__WHAT THE EXERCISE ASKS__. In the listing that follows, give every line again exactly and omit the pictures.

__DATASET EXTRACT__.
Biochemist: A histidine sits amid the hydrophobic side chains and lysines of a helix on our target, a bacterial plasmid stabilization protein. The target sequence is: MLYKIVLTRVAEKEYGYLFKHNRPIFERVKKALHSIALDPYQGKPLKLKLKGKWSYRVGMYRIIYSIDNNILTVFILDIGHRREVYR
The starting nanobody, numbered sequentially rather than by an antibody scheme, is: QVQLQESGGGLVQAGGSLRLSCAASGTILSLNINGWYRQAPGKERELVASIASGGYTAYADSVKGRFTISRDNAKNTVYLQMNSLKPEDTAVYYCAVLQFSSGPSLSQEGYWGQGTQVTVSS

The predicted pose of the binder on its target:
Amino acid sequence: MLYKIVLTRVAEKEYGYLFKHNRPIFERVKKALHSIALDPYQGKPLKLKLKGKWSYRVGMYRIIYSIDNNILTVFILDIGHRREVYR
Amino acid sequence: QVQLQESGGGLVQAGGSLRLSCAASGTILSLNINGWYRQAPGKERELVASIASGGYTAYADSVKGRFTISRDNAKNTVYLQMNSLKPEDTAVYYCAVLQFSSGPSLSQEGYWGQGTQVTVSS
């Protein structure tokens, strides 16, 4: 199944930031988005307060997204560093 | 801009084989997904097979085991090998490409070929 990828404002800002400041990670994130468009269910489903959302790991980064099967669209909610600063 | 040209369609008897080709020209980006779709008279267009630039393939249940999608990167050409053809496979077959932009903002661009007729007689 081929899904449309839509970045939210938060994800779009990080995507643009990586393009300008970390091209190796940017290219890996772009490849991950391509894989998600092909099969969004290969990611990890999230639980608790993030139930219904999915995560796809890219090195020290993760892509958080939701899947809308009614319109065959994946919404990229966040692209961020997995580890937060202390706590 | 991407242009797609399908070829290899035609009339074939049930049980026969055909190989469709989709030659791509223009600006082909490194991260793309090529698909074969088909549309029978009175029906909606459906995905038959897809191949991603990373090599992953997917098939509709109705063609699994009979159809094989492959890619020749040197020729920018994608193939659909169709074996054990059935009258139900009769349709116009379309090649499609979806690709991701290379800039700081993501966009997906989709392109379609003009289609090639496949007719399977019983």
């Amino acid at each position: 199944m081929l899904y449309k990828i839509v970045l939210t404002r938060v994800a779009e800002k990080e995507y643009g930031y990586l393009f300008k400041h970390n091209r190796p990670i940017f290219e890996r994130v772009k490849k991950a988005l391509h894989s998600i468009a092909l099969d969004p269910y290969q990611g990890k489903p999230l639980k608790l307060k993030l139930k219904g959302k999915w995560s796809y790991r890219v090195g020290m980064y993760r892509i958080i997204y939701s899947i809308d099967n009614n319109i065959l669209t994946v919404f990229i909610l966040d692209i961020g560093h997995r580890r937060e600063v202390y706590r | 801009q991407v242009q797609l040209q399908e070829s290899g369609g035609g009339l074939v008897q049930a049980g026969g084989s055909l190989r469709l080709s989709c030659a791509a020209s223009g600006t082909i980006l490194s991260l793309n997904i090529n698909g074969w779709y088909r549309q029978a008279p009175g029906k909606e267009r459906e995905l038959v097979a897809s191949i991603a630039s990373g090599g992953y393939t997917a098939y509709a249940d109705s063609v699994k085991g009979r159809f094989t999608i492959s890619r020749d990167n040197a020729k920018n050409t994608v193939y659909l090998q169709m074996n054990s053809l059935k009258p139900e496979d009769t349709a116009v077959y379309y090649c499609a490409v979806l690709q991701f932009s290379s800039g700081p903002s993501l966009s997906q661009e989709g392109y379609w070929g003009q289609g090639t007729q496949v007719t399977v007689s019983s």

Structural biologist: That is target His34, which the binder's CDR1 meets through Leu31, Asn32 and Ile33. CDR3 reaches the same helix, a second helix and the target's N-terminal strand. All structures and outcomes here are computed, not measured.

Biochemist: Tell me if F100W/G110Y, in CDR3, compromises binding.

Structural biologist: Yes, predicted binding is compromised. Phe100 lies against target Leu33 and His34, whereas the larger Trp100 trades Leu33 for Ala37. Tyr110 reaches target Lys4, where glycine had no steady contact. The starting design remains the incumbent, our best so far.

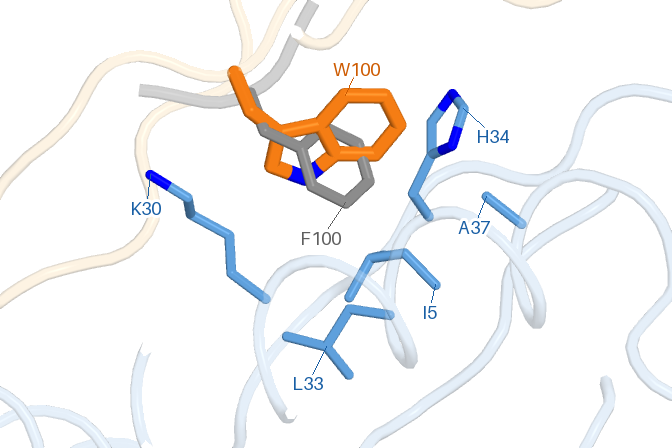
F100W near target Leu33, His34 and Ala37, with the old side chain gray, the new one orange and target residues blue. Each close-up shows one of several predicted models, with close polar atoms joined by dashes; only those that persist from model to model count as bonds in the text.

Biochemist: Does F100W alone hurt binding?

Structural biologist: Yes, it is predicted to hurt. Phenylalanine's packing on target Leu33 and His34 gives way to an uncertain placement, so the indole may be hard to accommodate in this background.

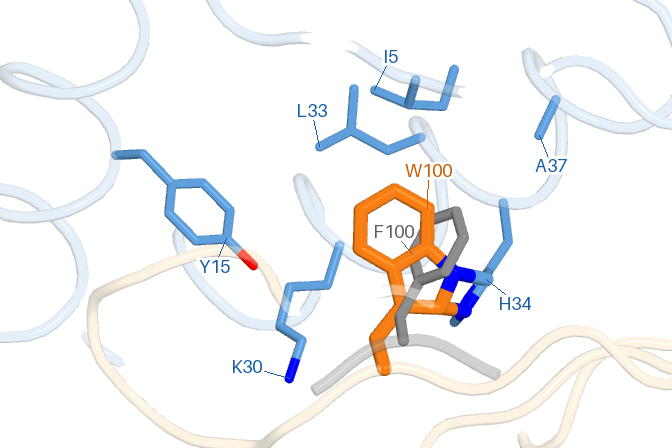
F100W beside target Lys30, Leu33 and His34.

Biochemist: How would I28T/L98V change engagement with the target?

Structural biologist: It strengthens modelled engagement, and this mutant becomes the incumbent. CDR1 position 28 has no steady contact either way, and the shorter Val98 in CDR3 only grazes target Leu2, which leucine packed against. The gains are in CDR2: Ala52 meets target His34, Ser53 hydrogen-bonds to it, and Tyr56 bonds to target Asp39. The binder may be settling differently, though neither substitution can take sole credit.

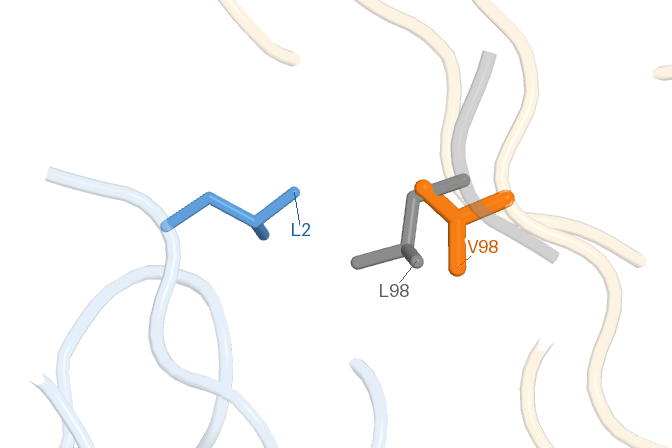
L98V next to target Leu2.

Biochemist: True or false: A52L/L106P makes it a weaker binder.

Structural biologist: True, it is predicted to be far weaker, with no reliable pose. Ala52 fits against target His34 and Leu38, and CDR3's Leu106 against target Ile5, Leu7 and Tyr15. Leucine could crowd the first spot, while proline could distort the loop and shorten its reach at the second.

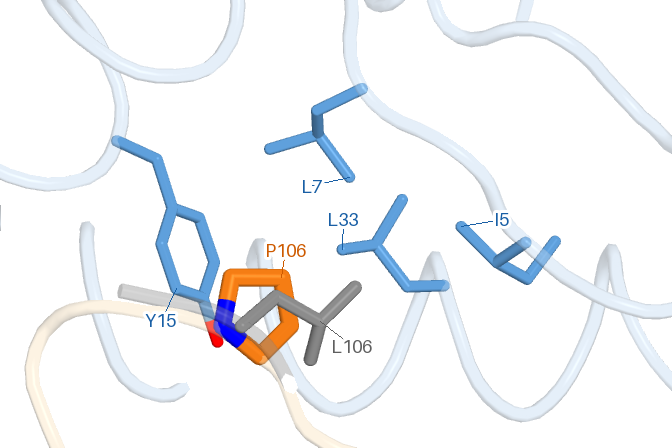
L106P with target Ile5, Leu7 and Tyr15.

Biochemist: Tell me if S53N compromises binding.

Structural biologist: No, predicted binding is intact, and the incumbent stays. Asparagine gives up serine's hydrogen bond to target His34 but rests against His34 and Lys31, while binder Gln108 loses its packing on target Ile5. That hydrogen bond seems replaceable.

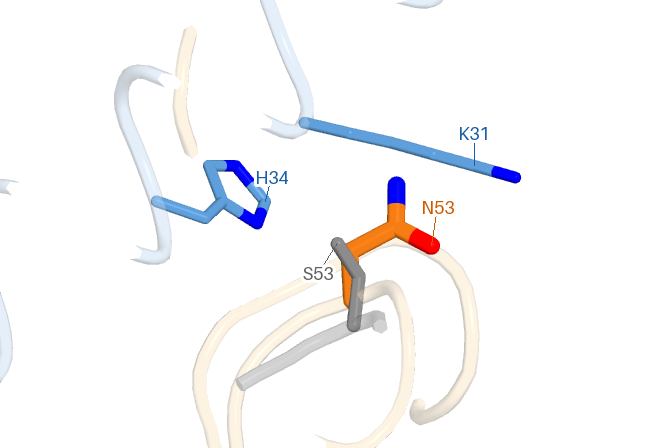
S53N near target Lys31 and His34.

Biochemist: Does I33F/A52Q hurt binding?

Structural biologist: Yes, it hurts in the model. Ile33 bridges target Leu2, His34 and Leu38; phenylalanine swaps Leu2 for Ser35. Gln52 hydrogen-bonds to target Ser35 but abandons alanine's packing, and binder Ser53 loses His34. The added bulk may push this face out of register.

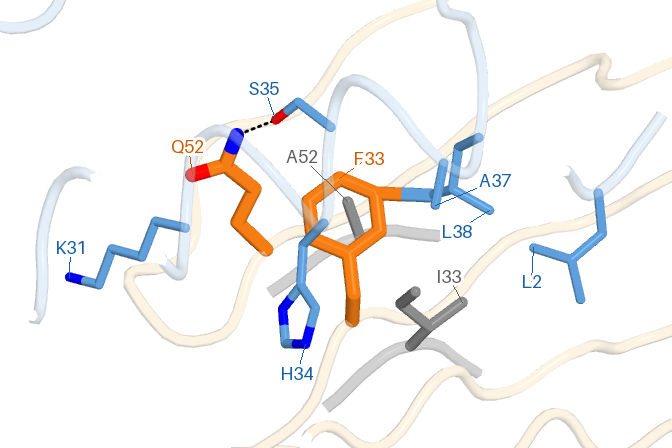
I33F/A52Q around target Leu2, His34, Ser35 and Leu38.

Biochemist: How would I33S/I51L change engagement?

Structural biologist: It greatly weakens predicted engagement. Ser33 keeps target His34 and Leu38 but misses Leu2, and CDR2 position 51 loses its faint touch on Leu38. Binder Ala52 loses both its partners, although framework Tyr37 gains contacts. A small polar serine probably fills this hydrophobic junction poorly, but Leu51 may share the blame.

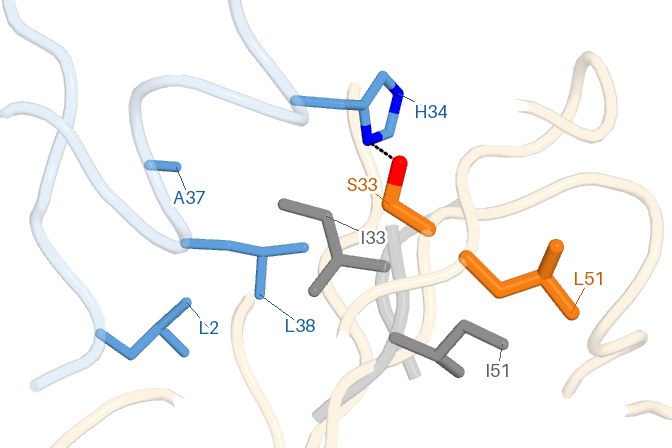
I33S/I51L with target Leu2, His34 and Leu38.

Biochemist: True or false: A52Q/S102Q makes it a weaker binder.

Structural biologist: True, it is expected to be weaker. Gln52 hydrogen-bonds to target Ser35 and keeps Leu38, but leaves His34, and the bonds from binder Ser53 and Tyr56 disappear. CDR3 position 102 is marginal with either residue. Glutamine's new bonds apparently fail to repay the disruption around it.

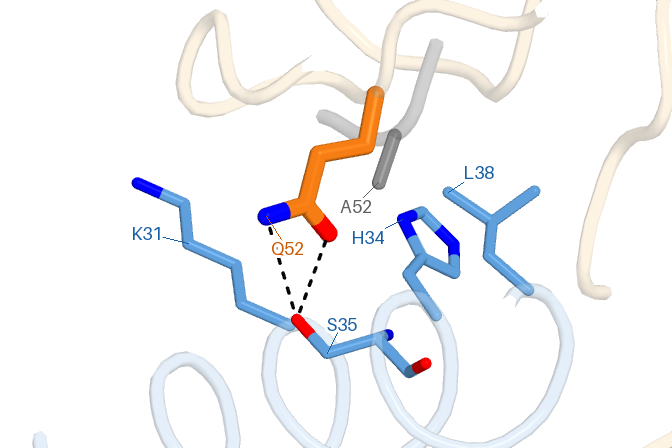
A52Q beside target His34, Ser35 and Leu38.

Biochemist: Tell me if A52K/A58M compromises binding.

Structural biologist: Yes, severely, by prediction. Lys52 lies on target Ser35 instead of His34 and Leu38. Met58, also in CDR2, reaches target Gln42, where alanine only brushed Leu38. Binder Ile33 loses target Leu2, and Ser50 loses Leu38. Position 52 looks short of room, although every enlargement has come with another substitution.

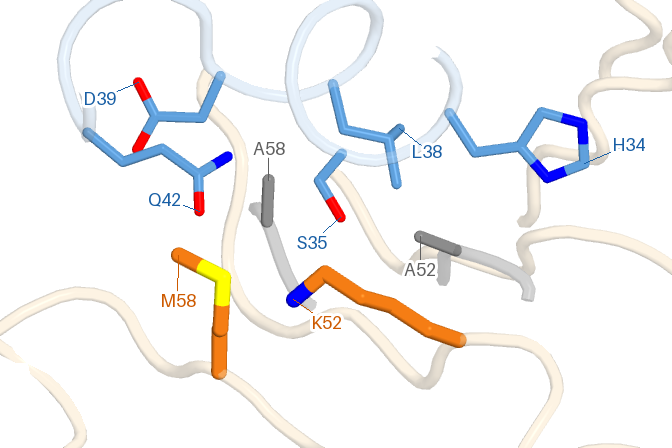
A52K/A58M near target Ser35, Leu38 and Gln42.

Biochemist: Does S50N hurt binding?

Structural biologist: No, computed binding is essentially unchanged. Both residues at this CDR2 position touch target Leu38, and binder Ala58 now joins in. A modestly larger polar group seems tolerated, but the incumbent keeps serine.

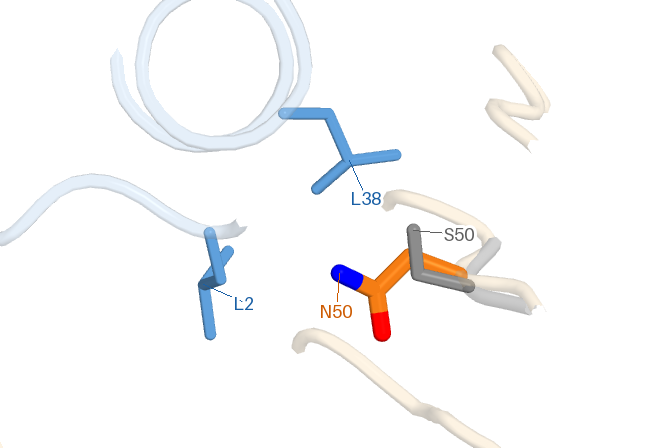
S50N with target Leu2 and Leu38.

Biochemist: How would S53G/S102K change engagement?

__THE COMPLETED TASK__.
Biochemist: A histidine sits amid the hydrophobic side chains and lysines of a helix on our target, a bacterial plasmid stabilization protein. The target sequence is: MLYKIVLTRVAEKEYGYLFKHNRPIFERVKKALHSIALDPYQGKPLKLKLKGKWSYRVGMYRIIYSIDNNILTVFILDIGHRREVYR
The starting nanobody, numbered sequentially rather than by an antibody scheme, is: QVQLQESGGGLVQAGGSLRLSCAASGTILSLNINGWYRQAPGKERELVASIASGGYTAYADSVKGRFTISRDNAKNTVYLQMNSLKPEDTAVYYCAVLQFSSGPSLSQEGYWGQGTQVTVSS

The predicted pose of the binder on its target:
Amino acid sequence: MLYKIVLTRVAEKEYGYLFKHNRPIFERVKKALHSIALDPYQGKPLKLKLKGKWSYRVGMYRIIYSIDNNILTVFILDIGHRREVYR
Amino acid sequence: QVQLQESGGGLVQAGGSLRLSCAASGTILSLNINGWYRQAPGKERELVASIASGGYTAYADSVKGRFTISRDNAKNTVYLQMNSLKPEDTAVYYCAVLQFSSGPSLSQEGYWGQGTQVTVSS
């Protein structure tokens, strides 16, 4: 199944930031988005307060997204560093 | 801009084989997904097979085991090998490409070929 990828404002800002400041990670994130468009269910489903959302790991980064099967669209909610600063 | 040209369609008897080709020209980006779709008279267009630039393939249940999608990167050409053809496979077959932009903002661009007729007689 081929899904449309839509970045939210938060994800779009990080995507643009990586393009300008970390091209190796940017290219890996772009490849991950391509894989998600092909099969969004290969990611990890999230639980608790993030139930219904999915995560796809890219090195020290993760892509958080939701899947809308009614319109065959994946919404990229966040692209961020997995580890937060202390706590 | 991407242009797609399908070829290899035609009339074939049930049980026969055909190989469709989709030659791509223009600006082909490194991260793309090529698909074969088909549309029978009175029906909606459906995905038959897809191949991603990373090599992953997917098939509709109705063609699994009979159809094989492959890619020749040197020729920018994608193939659909169709074996054990059935009258139900009769349709116009379309090649499609979806690709991701290379800039700081993501966009997906989709392109379609003009289609090639496949007719399977019983």
């Amino acid at each position: 199944m081929l899904y449309k990828i839509v970045l939210t404002r938060v994800a779009e800002k990080e995507y643009g930031y990586l393009f300008k400041h970390n091209r190796p990670i940017f290219e890996r994130v772009k490849k991950a988005l391509h894989s998600i468009a092909l099969d969004p269910y290969q990611g990890k489903p999230l639980k608790l307060k993030l139930k219904g959302k999915w995560s796809y790991r890219v090195g020290m980064y993760r892509i958080i997204y939701s899947i809308d099967n009614n319109i065959l669209t994946v919404f990229i909610l966040d692209i961020g560093h997995r580890r937060e600063v202390y706590r | 801009q991407v242009q797609l040209q399908e070829s290899g369609g035609g009339l074939v008897q049930a049980g026969g084989s055909l190989r469709l080709s989709c030659a791509a020209s223009g600006t082909i980006l490194s991260l793309n997904i090529n698909g074969w779709y088909r549309q029978a008279p009175g029906k909606e267009r459906e995905l038959v097979a897809s191949i991603a630039s990373g090599g992953y393939t997917a098939y509709a249940d109705s063609v699994k085991g009979r159809f094989t999608i492959s890619r020749d990167n040197a020729k920018n050409t994608v193939y659909l090998q169709m074996n054990s053809l059935k009258p139900e496979d009769t349709a116009v077959y379309y090649c499609a490409v979806l690709q991701f932009s290379s800039g700081p903002s993501l966009s997906q661009e989709g392109y379609w070929g003009q289609g090639t007729q496949v007719t399977v007689s019983s």

Structural biologist: That is target His34, which the binder's CDR1 meets through Leu31, Asn32 and Ile33. CDR3 reaches the same helix, a second helix and the target's N-terminal strand. All structures and outcomes here are computed, not measured.

Biochemist: Tell me if F100W/G110Y, in CDR3, compromises binding.

Structural biologist: Yes, predicted binding is compromised. Phe100 lies against target Leu33 and His34, whereas the larger Trp100 trades Leu33 for Ala37. Tyr110 reaches target Lys4, where glycine had no steady contact. The starting design remains the incumbent, our best so far.

F100W near target Leu33, His34 and Ala37, with the old side chain gray, the new one orange and target residues blue. Each close-up shows one of several predicted models, with close polar atoms joined by dashes; only those that persist from model to model count as bonds in the text.

Biochemist: Does F100W alone hurt binding?

Structural biologist: Yes, it is predicted to hurt. Phenylalanine's packing on target Leu33 and His34 gives way to an uncertain placement, so the indole may be hard to accommodate in this background.

F100W beside target Lys30, Leu33 and His34.

Biochemist: How would I28T/L98V change engagement with the target?

Structural biologist: It strengthens modelled engagement, and this mutant becomes the incumbent. CDR1 position 28 has no steady contact either way, and the shorter Val98 in CDR3 only grazes target Leu2, which leucine packed against. The gains are in CDR2: Ala52 meets target His34, Ser53 hydrogen-bonds to it, and Tyr56 bonds to target Asp39. The binder may be settling differently, though neither substitution can take sole credit.

L98V next to target Leu2.

Biochemist: True or false: A52L/L106P makes it a weaker binder.

Structural biologist: True, it is predicted to be far weaker, with no reliable pose. Ala52 fits against target His34 and Leu38, and CDR3's Leu106 against target Ile5, Leu7 and Tyr15. Leucine could crowd the first spot, while proline could distort the loop and shorten its reach at the second.

L106P with target Ile5, Leu7 and Tyr15.

Biochemist: Tell me if S53N compromises binding.

Structural biologist: No, predicted binding is intact, and the incumbent stays. Asparagine gives up serine's hydrogen bond to target His34 but rests against His34 and Lys31, while binder Gln108 loses its packing on target Ile5. That hydrogen bond seems replaceable.

S53N near target Lys31 and His34.

Biochemist: Does I33F/A52Q hurt binding?

Structural biologist: Yes, it hurts in the model. Ile33 bridges target Leu2, His34 and Leu38; phenylalanine swaps Leu2 for Ser35. Gln52 hydrogen-bonds to target Ser35 but abandons alanine's packing, and binder Ser53 loses His34. The added bulk may push this face out of register.

I33F/A52Q around target Leu2, His34, Ser35 and Leu38.

Biochemist: How would I33S/I51L change engagement?

Structural biologist: It greatly weakens predicted engagement. Ser33 keeps target His34 and Leu38 but misses Leu2, and CDR2 position 51 loses its faint touch on Leu38. Binder Ala52 loses both its partners, although framework Tyr37 gains contacts. A small polar serine probably fills this hydrophobic junction poorly, but Leu51 may share the blame.

I33S/I51L with target Leu2, His34 and Leu38.

Biochemist: True or false: A52Q/S102Q makes it a weaker binder.

Structural biologist: True, it is expected to be weaker. Gln52 hydrogen-bonds to target Ser35 and keeps Leu38, but leaves His34, and the bonds from binder Ser53 and Tyr56 disappear. CDR3 position 102 is marginal with either residue. Glutamine's new bonds apparently fail to repay the disruption around it.

A52Q beside target His34, Ser35 and Leu38.

Biochemist: Tell me if A52K/A58M compromises binding.

Structural biologist: Yes, severely, by prediction. Lys52 lies on target Ser35 instead of His34 and Leu38. Met58, also in CDR2, reaches target Gln42, where alanine only brushed Leu38. Binder Ile33 loses target Leu2, and Ser50 loses Leu38. Position 52 looks short of room, although every enlargement has come with another substitution.

A52K/A58M near target Ser35, Leu38 and Gln42.

Biochemist: Does S50N hurt binding?

Structural biologist: No, computed binding is essentially unchanged. Both residues at this CDR2 position touch target Leu38, and binder Ala58 now joins in. A modestly larger polar group seems tolerated, but the incumbent keeps serine.

S50N with target Leu2 and Leu38.

Biochemist: How would S53G/S102K change engagement?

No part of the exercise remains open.